Come è fatto, e cosa cambia nell’ascolto
Cosa è cambiato rispetto all’H190
Hegel descrive l’H190V come evoluzione del classico H190. Le due novità dichiarate sono lo stadio phono MM derivato dal V10 e l’alimentazione dedicata e migliorata per le sezioni pre e DAC.
Il resto dell’impianto tecnico — SoundEngine 2, DualAmp, DualPower, LineDriver, SynchroDAC e Hegel Optimized Clock — resta quello che ha reso famoso il modello.

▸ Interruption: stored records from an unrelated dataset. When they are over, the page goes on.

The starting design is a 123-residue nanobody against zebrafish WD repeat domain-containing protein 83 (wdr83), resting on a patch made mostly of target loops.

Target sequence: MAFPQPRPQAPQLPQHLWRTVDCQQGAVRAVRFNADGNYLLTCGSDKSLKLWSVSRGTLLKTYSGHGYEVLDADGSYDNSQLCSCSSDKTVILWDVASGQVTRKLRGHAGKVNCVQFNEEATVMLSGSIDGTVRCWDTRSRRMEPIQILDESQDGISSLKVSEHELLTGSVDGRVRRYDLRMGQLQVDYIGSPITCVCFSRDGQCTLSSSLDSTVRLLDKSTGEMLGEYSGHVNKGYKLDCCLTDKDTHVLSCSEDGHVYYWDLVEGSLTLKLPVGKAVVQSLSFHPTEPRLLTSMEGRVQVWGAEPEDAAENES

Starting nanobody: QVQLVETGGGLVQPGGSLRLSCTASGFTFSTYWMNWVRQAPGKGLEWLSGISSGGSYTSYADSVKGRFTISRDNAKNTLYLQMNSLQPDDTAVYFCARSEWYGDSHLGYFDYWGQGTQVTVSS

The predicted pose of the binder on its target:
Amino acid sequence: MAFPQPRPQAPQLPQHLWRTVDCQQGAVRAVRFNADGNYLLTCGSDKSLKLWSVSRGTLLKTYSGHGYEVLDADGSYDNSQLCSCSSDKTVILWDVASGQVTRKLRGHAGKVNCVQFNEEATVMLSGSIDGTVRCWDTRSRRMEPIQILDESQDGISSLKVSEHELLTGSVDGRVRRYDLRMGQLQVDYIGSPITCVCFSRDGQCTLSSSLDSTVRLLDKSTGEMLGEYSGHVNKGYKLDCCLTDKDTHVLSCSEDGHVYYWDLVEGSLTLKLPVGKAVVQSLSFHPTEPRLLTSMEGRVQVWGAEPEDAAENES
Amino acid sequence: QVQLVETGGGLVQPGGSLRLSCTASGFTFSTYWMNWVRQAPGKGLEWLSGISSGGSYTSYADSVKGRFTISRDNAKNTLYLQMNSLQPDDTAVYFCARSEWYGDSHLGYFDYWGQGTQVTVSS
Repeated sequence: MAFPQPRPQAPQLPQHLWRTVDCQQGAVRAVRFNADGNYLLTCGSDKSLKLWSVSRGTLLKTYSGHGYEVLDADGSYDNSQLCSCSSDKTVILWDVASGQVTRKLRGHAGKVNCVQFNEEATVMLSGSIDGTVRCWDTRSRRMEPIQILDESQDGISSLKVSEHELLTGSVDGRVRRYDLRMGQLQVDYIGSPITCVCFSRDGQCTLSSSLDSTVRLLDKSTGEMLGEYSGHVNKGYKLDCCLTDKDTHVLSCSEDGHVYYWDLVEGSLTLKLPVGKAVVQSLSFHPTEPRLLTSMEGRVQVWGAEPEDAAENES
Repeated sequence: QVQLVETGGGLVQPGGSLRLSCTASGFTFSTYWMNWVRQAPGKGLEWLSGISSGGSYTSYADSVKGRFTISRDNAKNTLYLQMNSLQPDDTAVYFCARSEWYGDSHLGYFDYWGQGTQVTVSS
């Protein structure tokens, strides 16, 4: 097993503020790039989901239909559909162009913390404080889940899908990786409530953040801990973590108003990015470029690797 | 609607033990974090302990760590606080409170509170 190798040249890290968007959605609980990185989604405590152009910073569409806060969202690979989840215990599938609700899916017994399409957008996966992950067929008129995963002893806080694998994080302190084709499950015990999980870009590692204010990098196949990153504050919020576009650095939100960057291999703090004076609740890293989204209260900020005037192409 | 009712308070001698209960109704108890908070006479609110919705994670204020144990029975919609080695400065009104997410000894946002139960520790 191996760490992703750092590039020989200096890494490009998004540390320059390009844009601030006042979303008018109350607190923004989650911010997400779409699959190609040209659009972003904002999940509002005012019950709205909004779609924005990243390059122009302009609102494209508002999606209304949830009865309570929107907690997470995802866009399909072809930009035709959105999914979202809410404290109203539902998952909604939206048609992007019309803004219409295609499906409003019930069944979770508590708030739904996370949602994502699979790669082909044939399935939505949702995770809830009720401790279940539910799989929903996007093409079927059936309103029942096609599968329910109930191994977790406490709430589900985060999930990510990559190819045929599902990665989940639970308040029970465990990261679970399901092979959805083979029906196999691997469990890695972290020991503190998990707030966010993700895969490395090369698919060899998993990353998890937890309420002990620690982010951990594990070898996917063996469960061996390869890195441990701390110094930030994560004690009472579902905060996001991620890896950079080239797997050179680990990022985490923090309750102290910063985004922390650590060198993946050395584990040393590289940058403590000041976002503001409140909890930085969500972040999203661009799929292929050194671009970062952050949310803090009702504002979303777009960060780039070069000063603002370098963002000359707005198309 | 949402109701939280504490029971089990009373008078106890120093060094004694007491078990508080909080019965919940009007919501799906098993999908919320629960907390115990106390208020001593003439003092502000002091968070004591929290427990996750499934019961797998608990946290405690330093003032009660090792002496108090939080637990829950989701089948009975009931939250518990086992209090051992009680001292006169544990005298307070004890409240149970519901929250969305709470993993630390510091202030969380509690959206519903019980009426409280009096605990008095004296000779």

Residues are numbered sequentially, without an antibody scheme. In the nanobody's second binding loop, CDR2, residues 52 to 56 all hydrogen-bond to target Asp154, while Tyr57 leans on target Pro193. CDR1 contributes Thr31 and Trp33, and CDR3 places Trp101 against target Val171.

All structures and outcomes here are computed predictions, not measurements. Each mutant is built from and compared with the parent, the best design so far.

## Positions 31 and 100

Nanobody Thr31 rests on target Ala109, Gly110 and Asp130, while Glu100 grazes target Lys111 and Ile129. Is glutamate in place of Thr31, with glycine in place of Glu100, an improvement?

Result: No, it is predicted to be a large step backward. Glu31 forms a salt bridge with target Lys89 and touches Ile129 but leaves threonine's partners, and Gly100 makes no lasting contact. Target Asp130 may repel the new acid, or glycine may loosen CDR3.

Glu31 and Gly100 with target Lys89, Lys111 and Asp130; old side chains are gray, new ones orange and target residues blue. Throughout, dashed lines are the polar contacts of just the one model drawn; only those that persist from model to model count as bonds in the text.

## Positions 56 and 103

Cosa NON ha, ed è giusto sapere prima
La sezione di rete dell’H190V è quella della generazione precedente: ci sono AirPlay, Roon Ready, Spotify Connect (non lossless) e DLNA/UPnP, ma Hegel non dichiara TIDAL Connect, Qobuz Connect né Google Cast. L’ingresso USB si ferma a 24 bit / 96 kHz.
Se comandi la musica dall’app di TIDAL o Qobuz, guarda l’H200: costa quasi uguale e quelle funzioni le ha.
Fa per te?
È adatto a te se…
•Cercavi l’H190 e hai scoperto che non si trova più: questo è il modello che lo sostituisce.
•Hai un giradischi con testina MM e vuoi uno stadio phono serio già a bordo.
•Usi Roon, oppure AirPlay dall’iPhone, e non ti servono le app Connect dei singoli servizi.
•Ascolti spesso in cuffia e vuoi la presa grande da 6,3 mm.
Cosa ti serve insieme
•Diffusori da stand o da pavimento di fascia coerente.
•Cavo di rete Ethernet fino al mobile.
•Un pre phono esterno solo se hai una testina MC.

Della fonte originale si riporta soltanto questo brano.